Published: August 11, 2016

New Rules, New Opportunities for Money Market Funds in China

An Executive Interview with Kheng Leong (KL) Cheah, Head of J.P. Morgan Global Liquidity Sales, Asia Pacific

In this month’s Executive Interview, KL Cheah, Head of J.P. Morgan’s Global Liquidity Sales for Asia Pacific talks to Helen Sanders, Editor, about the recent regulatory changes for China on-shore RMB money market funds (MMFs) and the impact on corporate cash investors in China.


What particular investment considerations are important for corporate investors in China?

Unlike their retail counterparts, corporate investors tend to look for investments that support their wider business needs rather than solely focusing on high returns. In addition, corporate treasurers view both liquidity and strong credit quality as an important consideration in their investment portfolio; in order to readily provide for day-to-day business operating costs, and to best preserve capital, respectively. Hence, corporate treasurers actively seek investments which allow flexible liquidity, as well as effective credit risk management. 

Also, more rigorous risk and credit analysis is critical for corporate investors as there has been a big increase in credit defaults since 2015. For example, the number of credit defaults during the first quarter of 2016, was equivalent to the whole of 2015. As MMFs amply fulfil the corporate investment objectives of capital preservation, flexible liquidity and market driven yields, it is not surprising that there has been significant corporate investment growth in the MMFs space in China over the past few years,  a trend that is likely to continue in the near future.

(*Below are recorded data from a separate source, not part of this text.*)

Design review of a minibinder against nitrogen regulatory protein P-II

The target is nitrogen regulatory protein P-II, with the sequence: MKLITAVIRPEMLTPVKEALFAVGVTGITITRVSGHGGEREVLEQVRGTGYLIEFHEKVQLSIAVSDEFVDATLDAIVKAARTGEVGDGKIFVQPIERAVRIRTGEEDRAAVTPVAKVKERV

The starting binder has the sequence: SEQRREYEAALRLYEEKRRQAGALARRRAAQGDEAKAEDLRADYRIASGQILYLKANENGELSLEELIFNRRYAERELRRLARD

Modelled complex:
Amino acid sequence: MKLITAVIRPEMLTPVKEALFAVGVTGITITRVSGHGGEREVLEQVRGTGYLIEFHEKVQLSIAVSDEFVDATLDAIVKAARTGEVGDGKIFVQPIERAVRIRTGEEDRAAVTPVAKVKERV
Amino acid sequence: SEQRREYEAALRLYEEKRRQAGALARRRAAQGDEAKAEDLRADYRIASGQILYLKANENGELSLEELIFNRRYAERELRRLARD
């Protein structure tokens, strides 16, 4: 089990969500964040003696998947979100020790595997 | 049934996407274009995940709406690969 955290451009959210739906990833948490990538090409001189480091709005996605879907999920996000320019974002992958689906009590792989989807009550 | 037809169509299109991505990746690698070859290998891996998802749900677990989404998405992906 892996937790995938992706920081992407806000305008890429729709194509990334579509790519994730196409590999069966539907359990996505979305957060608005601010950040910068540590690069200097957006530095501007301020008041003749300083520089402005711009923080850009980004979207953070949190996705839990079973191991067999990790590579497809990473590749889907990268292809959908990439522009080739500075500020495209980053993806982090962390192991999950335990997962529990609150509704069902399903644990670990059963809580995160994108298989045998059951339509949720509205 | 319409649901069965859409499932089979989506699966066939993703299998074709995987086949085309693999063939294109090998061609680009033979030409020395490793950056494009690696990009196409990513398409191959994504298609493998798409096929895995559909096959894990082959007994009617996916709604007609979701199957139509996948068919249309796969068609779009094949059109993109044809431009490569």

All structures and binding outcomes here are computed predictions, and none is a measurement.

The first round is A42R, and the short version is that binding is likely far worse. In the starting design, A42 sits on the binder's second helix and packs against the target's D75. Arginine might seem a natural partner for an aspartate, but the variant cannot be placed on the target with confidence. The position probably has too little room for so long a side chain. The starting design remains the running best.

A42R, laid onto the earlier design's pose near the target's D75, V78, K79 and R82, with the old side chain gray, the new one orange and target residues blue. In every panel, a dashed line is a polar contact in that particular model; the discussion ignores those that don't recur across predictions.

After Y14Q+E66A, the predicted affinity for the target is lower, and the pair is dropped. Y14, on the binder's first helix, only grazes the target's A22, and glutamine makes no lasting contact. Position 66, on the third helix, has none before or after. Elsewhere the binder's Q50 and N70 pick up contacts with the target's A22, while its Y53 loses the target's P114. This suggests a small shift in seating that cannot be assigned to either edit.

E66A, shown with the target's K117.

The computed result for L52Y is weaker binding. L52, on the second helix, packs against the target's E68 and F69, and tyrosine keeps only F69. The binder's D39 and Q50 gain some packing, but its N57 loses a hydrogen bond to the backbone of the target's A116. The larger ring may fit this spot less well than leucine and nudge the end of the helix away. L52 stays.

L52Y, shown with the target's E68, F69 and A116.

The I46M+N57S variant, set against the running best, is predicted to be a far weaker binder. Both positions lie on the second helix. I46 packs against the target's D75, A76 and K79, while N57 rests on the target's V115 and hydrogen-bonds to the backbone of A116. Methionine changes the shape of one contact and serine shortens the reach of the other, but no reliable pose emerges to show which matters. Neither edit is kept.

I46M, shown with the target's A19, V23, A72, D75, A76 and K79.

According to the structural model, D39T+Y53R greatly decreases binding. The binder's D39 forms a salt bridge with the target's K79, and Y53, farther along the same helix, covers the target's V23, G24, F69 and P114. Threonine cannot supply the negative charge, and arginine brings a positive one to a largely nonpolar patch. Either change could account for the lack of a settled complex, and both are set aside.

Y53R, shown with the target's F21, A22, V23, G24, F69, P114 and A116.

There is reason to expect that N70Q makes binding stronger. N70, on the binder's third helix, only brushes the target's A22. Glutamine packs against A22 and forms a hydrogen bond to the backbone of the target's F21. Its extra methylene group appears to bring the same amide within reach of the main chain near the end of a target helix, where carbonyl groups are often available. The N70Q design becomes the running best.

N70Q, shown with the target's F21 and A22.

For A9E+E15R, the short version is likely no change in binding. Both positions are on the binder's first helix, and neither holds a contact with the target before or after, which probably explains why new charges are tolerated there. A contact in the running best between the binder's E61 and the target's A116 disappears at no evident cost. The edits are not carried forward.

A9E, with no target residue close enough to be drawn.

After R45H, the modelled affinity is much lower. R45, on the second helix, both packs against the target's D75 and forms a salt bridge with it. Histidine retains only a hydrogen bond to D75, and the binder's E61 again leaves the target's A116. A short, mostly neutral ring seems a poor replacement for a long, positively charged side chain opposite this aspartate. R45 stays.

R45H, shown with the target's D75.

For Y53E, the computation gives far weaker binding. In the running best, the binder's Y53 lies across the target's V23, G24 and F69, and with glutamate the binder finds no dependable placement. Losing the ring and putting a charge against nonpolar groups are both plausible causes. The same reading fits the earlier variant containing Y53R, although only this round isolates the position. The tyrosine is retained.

What likely impact will recent regulatory changes introduced by China Securities Regulatory Commission (CSRC) have on corporate investment in MMFs? 

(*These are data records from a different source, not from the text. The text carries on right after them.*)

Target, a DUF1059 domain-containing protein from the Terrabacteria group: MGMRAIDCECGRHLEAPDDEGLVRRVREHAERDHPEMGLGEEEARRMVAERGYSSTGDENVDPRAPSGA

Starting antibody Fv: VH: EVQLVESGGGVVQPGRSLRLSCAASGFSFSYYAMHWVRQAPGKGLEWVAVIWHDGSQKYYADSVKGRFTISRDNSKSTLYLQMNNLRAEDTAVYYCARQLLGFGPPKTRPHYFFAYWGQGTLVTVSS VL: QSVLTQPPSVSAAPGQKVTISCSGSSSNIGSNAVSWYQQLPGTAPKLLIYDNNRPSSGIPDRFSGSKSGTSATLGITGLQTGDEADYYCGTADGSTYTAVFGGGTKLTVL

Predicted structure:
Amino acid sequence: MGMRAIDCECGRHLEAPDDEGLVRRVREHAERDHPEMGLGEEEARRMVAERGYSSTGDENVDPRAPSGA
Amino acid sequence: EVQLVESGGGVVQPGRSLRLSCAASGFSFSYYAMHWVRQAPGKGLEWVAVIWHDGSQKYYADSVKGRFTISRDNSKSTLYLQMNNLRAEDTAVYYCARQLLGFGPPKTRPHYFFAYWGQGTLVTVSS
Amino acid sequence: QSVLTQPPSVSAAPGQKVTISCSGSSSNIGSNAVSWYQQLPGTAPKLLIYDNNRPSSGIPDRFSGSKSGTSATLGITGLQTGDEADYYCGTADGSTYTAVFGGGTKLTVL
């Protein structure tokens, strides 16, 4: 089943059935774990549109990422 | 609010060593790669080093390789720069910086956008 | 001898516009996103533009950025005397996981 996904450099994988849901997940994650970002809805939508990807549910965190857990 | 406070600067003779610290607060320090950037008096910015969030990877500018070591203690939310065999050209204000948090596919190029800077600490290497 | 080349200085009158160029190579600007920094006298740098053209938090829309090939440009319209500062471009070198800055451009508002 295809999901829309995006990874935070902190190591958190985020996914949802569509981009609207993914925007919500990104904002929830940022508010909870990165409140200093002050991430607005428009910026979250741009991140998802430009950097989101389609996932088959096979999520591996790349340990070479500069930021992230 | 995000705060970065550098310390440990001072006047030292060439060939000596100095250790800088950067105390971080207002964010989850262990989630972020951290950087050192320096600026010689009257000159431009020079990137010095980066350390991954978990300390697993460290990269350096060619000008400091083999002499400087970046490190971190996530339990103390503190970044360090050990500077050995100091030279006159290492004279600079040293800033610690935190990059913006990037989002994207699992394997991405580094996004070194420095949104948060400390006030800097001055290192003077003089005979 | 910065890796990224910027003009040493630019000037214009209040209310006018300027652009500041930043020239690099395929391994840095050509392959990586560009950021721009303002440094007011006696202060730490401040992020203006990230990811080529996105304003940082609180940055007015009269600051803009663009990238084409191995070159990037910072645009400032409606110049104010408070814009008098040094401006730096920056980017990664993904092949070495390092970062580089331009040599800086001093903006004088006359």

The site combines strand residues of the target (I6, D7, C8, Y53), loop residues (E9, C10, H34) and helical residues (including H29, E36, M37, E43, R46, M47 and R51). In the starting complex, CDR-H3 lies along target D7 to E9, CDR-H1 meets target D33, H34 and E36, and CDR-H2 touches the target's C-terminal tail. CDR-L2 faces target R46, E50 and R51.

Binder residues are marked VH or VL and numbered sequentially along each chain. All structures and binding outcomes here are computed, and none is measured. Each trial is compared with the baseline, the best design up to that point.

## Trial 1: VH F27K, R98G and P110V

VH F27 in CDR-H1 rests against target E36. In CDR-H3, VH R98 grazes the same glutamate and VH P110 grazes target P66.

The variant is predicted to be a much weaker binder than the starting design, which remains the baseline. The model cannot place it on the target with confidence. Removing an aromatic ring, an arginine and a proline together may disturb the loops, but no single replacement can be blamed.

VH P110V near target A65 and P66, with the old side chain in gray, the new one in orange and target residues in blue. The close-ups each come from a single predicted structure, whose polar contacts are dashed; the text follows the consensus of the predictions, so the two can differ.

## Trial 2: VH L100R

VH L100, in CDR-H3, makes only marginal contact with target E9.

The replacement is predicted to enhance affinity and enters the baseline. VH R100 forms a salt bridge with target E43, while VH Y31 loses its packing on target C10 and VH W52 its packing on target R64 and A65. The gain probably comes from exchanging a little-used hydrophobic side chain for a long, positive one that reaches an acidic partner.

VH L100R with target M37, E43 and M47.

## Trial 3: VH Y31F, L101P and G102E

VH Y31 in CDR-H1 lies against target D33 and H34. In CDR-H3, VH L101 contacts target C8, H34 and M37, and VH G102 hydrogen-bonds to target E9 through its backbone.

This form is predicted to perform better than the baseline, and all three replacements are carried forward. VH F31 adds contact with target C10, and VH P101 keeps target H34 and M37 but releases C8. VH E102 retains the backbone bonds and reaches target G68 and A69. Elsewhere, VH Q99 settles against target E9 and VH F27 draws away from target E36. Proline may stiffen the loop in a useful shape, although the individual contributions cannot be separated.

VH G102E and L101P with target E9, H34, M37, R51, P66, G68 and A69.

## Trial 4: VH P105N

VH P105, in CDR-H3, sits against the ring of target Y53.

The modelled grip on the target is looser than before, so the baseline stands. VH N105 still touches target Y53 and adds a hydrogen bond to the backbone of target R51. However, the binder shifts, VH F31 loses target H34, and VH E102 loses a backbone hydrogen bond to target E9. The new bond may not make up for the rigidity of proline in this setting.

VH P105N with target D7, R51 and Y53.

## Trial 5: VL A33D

As China develops a more open market, we are seeing more and more regulatory activity to support this evolution. For example, in order to align domestic financial instruments in China with equivalent instruments outside of China, CSRC introduced new money market fund (MMF) regulations in February 2016 which resulted in a number of obligations for fund managers to bring MMFs in China more in line with MMF offerings globally; such developments include more proactive credit controls, stricter liquidity management and greater transparency in fund disclosure. 

As yet, it is still too early to say what impact these changes will have on investor appetite for MMFs, but many of the MMF providers in China are finding it difficult to adhere to the more stringent guidelines. However, the recent CSRC changes will have little or no impact for investors of MMFs which are AAA rated by international ratings agencies (such as the CIFM RMB Cash Liquidity Fund and CIFM RMB Money Market Fund [1]), as international ratings criteria are already more rigorous than the new CSRC regulations.  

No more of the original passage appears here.